WHAT YOU NEED TO DO
Your answer must be an exact copy of the entries below, with every picture removed.
*** INPUT FOR THIS TASK Section Begins ***
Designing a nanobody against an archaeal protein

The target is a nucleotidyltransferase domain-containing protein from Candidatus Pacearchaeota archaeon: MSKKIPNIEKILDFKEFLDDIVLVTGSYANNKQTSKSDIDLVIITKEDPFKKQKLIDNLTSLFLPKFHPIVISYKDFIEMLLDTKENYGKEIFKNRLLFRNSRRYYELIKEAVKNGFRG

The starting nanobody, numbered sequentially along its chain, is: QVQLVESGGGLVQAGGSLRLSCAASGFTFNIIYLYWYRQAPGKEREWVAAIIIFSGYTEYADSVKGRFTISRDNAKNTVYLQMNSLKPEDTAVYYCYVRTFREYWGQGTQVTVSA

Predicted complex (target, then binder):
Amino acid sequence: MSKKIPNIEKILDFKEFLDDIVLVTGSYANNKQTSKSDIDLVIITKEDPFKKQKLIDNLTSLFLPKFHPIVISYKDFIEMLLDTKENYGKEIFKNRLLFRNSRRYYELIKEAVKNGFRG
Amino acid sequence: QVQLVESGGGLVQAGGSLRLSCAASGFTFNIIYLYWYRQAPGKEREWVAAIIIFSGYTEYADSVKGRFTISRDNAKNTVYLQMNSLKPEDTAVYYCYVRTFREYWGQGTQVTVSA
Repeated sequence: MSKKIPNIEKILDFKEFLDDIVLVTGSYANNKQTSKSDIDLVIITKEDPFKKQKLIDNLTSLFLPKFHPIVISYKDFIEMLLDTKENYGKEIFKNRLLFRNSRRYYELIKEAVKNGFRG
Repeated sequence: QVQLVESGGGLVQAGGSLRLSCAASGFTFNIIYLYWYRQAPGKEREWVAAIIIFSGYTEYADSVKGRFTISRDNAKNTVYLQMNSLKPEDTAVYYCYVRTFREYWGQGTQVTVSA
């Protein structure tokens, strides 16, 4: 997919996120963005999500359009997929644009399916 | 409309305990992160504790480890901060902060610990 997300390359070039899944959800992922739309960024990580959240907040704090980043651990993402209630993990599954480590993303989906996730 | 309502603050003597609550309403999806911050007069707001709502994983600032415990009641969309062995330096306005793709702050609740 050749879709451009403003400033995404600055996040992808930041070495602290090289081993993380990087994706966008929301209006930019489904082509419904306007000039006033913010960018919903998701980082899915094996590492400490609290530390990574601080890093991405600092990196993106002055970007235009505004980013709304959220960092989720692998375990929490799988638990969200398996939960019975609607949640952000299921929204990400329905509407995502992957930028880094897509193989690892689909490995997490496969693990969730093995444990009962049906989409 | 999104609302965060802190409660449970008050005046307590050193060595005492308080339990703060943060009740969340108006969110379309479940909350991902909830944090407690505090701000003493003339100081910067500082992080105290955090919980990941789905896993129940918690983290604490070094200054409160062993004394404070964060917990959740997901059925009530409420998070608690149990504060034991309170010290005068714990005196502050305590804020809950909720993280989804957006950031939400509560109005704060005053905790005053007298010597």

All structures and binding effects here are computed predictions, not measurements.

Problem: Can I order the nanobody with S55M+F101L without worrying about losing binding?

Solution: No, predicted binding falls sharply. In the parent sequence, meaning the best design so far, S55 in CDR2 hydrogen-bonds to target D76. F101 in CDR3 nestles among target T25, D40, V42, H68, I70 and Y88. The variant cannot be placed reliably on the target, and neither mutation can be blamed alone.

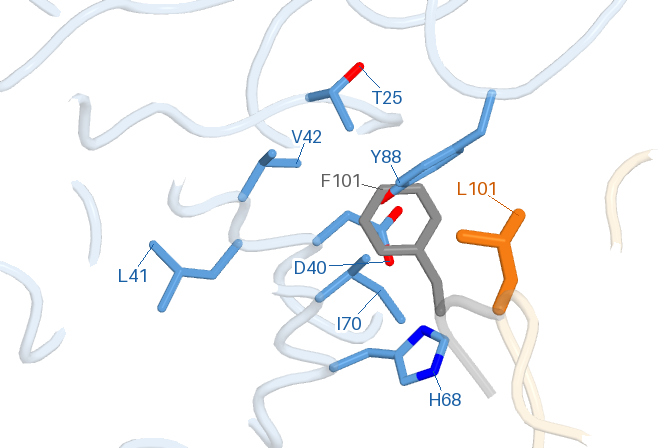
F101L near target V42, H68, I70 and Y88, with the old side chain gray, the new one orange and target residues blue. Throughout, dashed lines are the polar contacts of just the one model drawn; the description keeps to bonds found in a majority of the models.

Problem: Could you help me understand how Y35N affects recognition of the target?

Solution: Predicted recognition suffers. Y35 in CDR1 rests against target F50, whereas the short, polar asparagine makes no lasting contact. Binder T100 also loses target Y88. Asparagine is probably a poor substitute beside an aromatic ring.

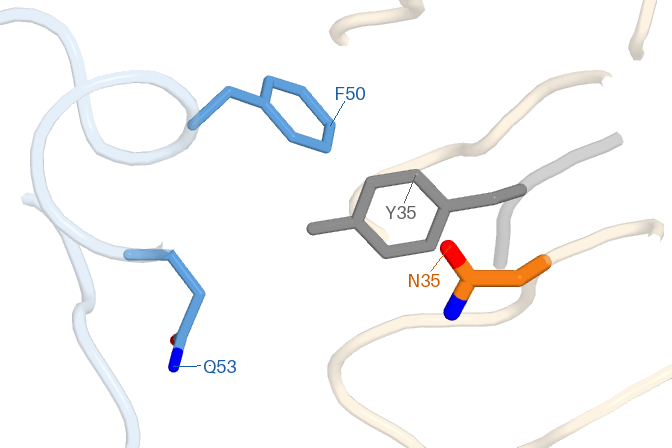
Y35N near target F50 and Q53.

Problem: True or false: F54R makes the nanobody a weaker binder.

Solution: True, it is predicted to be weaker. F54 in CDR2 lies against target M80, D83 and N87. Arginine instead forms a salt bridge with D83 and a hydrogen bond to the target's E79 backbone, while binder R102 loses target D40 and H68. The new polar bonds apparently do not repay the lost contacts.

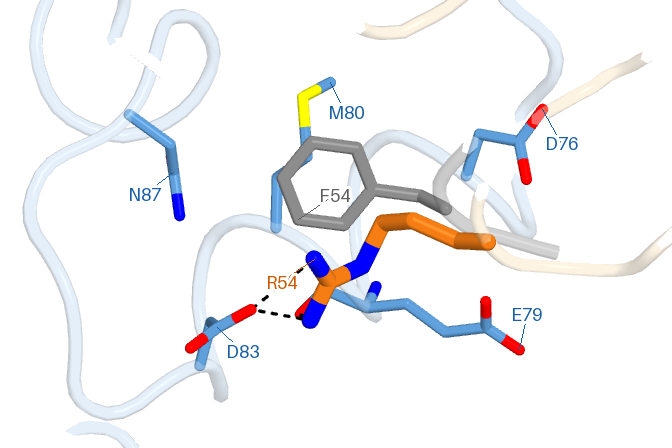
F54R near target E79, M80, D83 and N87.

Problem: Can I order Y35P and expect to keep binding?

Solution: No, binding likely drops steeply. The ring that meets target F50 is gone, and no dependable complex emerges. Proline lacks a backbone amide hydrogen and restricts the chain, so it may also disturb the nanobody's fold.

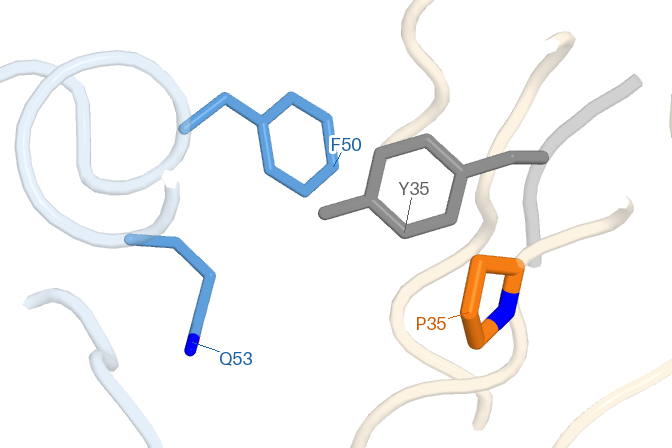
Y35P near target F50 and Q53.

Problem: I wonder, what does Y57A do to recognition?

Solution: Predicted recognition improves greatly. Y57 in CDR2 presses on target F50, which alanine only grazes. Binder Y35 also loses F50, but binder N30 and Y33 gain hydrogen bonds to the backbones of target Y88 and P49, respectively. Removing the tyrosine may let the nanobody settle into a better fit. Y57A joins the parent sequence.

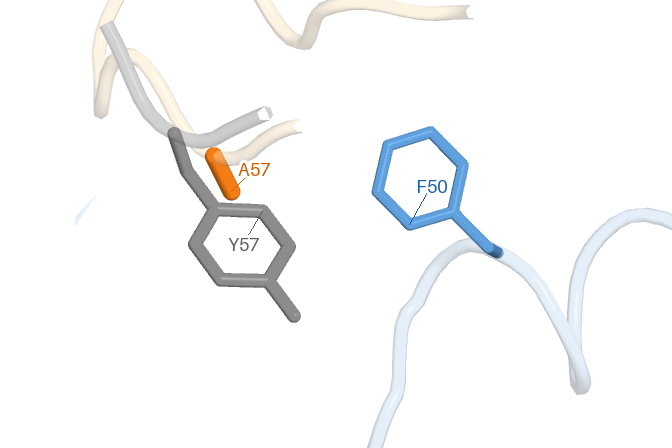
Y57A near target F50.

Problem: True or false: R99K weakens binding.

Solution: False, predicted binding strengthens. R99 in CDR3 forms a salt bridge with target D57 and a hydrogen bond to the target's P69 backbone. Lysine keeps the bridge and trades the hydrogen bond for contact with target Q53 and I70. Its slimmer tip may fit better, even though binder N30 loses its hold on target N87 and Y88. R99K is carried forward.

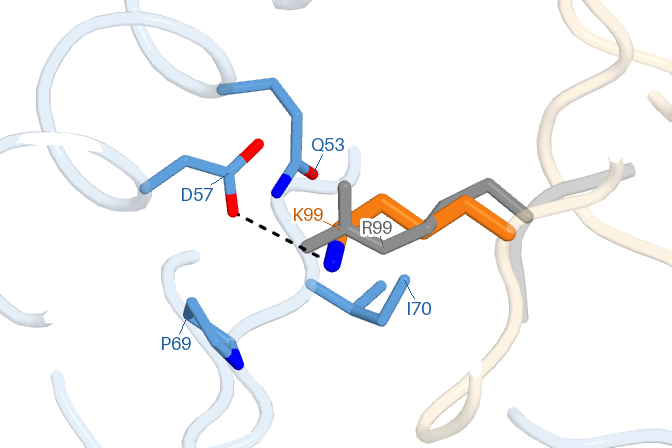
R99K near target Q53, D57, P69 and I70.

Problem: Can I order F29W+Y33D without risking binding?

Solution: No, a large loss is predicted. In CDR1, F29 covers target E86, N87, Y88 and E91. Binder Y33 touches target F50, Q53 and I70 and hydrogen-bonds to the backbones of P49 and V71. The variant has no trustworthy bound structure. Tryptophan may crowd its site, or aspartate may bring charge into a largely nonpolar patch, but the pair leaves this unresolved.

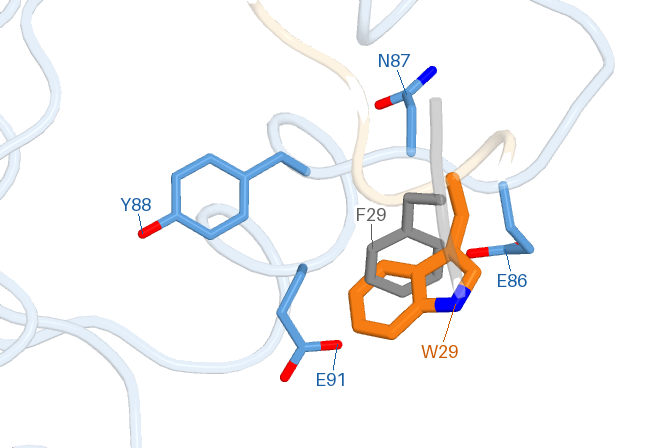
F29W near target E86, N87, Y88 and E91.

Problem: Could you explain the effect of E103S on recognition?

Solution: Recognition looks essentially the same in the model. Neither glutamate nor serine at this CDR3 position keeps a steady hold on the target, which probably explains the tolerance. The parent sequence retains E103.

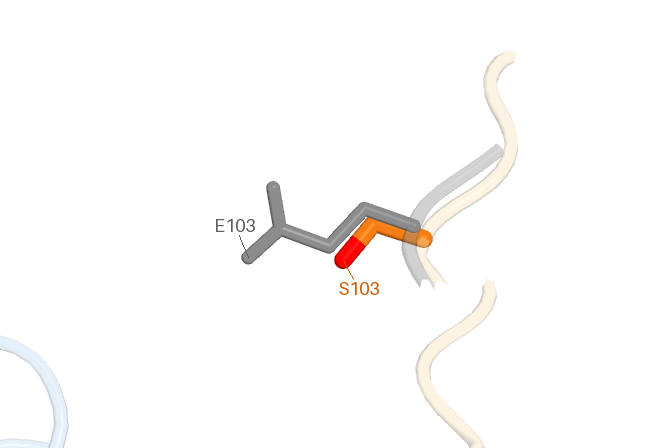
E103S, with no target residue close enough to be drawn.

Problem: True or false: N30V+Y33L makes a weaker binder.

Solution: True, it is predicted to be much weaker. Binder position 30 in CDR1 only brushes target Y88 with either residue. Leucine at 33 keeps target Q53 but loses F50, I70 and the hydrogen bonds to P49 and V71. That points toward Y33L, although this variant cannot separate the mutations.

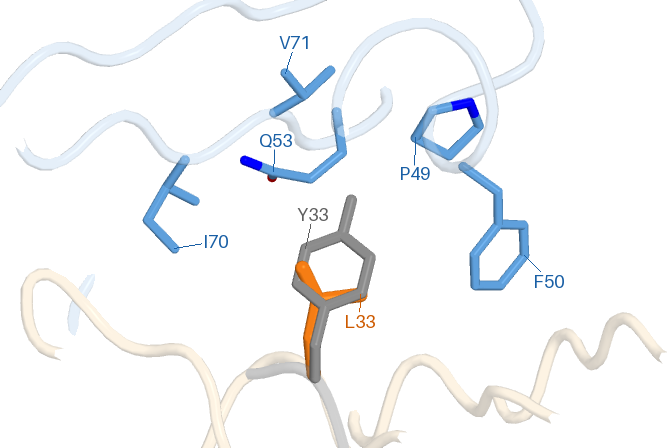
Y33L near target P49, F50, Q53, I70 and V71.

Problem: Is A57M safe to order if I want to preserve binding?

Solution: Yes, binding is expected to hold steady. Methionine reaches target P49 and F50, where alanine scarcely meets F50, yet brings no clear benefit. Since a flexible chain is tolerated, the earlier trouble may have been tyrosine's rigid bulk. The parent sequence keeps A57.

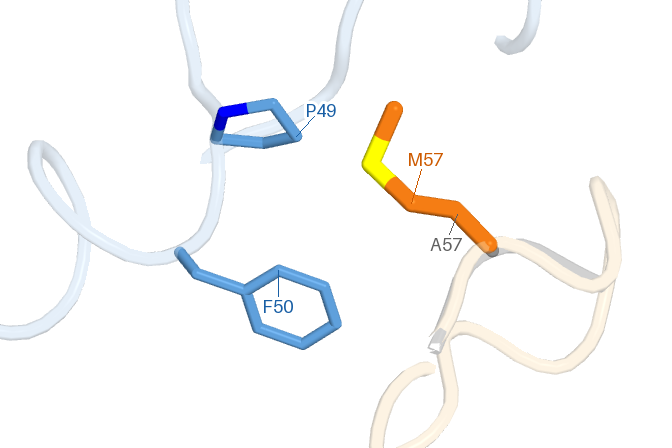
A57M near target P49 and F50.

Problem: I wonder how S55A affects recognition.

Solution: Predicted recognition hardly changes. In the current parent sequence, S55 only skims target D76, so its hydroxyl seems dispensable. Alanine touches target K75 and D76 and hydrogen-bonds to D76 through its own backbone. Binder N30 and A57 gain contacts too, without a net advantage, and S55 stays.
*** INPUT FOR THIS TASK Section Ends ***
OUTPUT
Designing a nanobody against an archaeal protein

The target is a nucleotidyltransferase domain-containing protein from Candidatus Pacearchaeota archaeon: MSKKIPNIEKILDFKEFLDDIVLVTGSYANNKQTSKSDIDLVIITKEDPFKKQKLIDNLTSLFLPKFHPIVISYKDFIEMLLDTKENYGKEIFKNRLLFRNSRRYYELIKEAVKNGFRG

The starting nanobody, numbered sequentially along its chain, is: QVQLVESGGGLVQAGGSLRLSCAASGFTFNIIYLYWYRQAPGKEREWVAAIIIFSGYTEYADSVKGRFTISRDNAKNTVYLQMNSLKPEDTAVYYCYVRTFREYWGQGTQVTVSA

Predicted complex (target, then binder):
Amino acid sequence: MSKKIPNIEKILDFKEFLDDIVLVTGSYANNKQTSKSDIDLVIITKEDPFKKQKLIDNLTSLFLPKFHPIVISYKDFIEMLLDTKENYGKEIFKNRLLFRNSRRYYELIKEAVKNGFRG
Amino acid sequence: QVQLVESGGGLVQAGGSLRLSCAASGFTFNIIYLYWYRQAPGKEREWVAAIIIFSGYTEYADSVKGRFTISRDNAKNTVYLQMNSLKPEDTAVYYCYVRTFREYWGQGTQVTVSA
Repeated sequence: MSKKIPNIEKILDFKEFLDDIVLVTGSYANNKQTSKSDIDLVIITKEDPFKKQKLIDNLTSLFLPKFHPIVISYKDFIEMLLDTKENYGKEIFKNRLLFRNSRRYYELIKEAVKNGFRG
Repeated sequence: QVQLVESGGGLVQAGGSLRLSCAASGFTFNIIYLYWYRQAPGKEREWVAAIIIFSGYTEYADSVKGRFTISRDNAKNTVYLQMNSLKPEDTAVYYCYVRTFREYWGQGTQVTVSA
């Protein structure tokens, strides 16, 4: 997919996120963005999500359009997929644009399916 | 409309305990992160504790480890901060902060610990 997300390359070039899944959800992922739309960024990580959240907040704090980043651990993402209630993990599954480590993303989906996730 | 309502603050003597609550309403999806911050007069707001709502994983600032415990009641969309062995330096306005793709702050609740 050749879709451009403003400033995404600055996040992808930041070495602290090289081993993380990087994706966008929301209006930019489904082509419904306007000039006033913010960018919903998701980082899915094996590492400490609290530390990574601080890093991405600092990196993106002055970007235009505004980013709304959220960092989720692998375990929490799988638990969200398996939960019975609607949640952000299921929204990400329905509407995502992957930028880094897509193989690892689909490995997490496969693990969730093995444990009962049906989409 | 999104609302965060802190409660449970008050005046307590050193060595005492308080339990703060943060009740969340108006969110379309479940909350991902909830944090407690505090701000003493003339100081910067500082992080105290955090919980990941789905896993129940918690983290604490070094200054409160062993004394404070964060917990959740997901059925009530409420998070608690149990504060034991309170010290005068714990005196502050305590804020809950909720993280989804957006950031939400509560109005704060005053905790005053007298010597």

All structures and binding effects here are computed predictions, not measurements.

Problem: Can I order the nanobody with S55M+F101L without worrying about losing binding?

Solution: No, predicted binding falls sharply. In the parent sequence, meaning the best design so far, S55 in CDR2 hydrogen-bonds to target D76. F101 in CDR3 nestles among target T25, D40, V42, H68, I70 and Y88. The variant cannot be placed reliably on the target, and neither mutation can be blamed alone.

F101L near target V42, H68, I70 and Y88, with the old side chain gray, the new one orange and target residues blue. Throughout, dashed lines are the polar contacts of just the one model drawn; the description keeps to bonds found in a majority of the models.

Problem: Could you help me understand how Y35N affects recognition of the target?

Solution: Predicted recognition suffers. Y35 in CDR1 rests against target F50, whereas the short, polar asparagine makes no lasting contact. Binder T100 also loses target Y88. Asparagine is probably a poor substitute beside an aromatic ring.

Y35N near target F50 and Q53.

Problem: True or false: F54R makes the nanobody a weaker binder.

Solution: True, it is predicted to be weaker. F54 in CDR2 lies against target M80, D83 and N87. Arginine instead forms a salt bridge with D83 and a hydrogen bond to the target's E79 backbone, while binder R102 loses target D40 and H68. The new polar bonds apparently do not repay the lost contacts.

F54R near target E79, M80, D83 and N87.

Problem: Can I order Y35P and expect to keep binding?

Solution: No, binding likely drops steeply. The ring that meets target F50 is gone, and no dependable complex emerges. Proline lacks a backbone amide hydrogen and restricts the chain, so it may also disturb the nanobody's fold.

Y35P near target F50 and Q53.

Problem: I wonder, what does Y57A do to recognition?

Solution: Predicted recognition improves greatly. Y57 in CDR2 presses on target F50, which alanine only grazes. Binder Y35 also loses F50, but binder N30 and Y33 gain hydrogen bonds to the backbones of target Y88 and P49, respectively. Removing the tyrosine may let the nanobody settle into a better fit. Y57A joins the parent sequence.

Y57A near target F50.

Problem: True or false: R99K weakens binding.

Solution: False, predicted binding strengthens. R99 in CDR3 forms a salt bridge with target D57 and a hydrogen bond to the target's P69 backbone. Lysine keeps the bridge and trades the hydrogen bond for contact with target Q53 and I70. Its slimmer tip may fit better, even though binder N30 loses its hold on target N87 and Y88. R99K is carried forward.

R99K near target Q53, D57, P69 and I70.

Problem: Can I order F29W+Y33D without risking binding?

Solution: No, a large loss is predicted. In CDR1, F29 covers target E86, N87, Y88 and E91. Binder Y33 touches target F50, Q53 and I70 and hydrogen-bonds to the backbones of P49 and V71. The variant has no trustworthy bound structure. Tryptophan may crowd its site, or aspartate may bring charge into a largely nonpolar patch, but the pair leaves this unresolved.

F29W near target E86, N87, Y88 and E91.

Problem: Could you explain the effect of E103S on recognition?

Solution: Recognition looks essentially the same in the model. Neither glutamate nor serine at this CDR3 position keeps a steady hold on the target, which probably explains the tolerance. The parent sequence retains E103.

E103S, with no target residue close enough to be drawn.

Problem: True or false: N30V+Y33L makes a weaker binder.

Solution: True, it is predicted to be much weaker. Binder position 30 in CDR1 only brushes target Y88 with either residue. Leucine at 33 keeps target Q53 but loses F50, I70 and the hydrogen bonds to P49 and V71. That points toward Y33L, although this variant cannot separate the mutations.

Y33L near target P49, F50, Q53, I70 and V71.

Problem: Is A57M safe to order if I want to preserve binding?

Solution: Yes, binding is expected to hold steady. Methionine reaches target P49 and F50, where alanine scarcely meets F50, yet brings no clear benefit. Since a flexible chain is tolerated, the earlier trouble may have been tyrosine's rigid bulk. The parent sequence keeps A57.

A57M near target P49 and F50.

Problem: I wonder how S55A affects recognition.

Solution: Predicted recognition hardly changes. In the current parent sequence, S55 only skims target D76, so its hydroxyl seems dispensable. Alanine touches target K75 and D76 and hydrogen-bonds to D76 through its own backbone. Binder N30 and A57 gain contacts too, without a net advantage, and S55 stays.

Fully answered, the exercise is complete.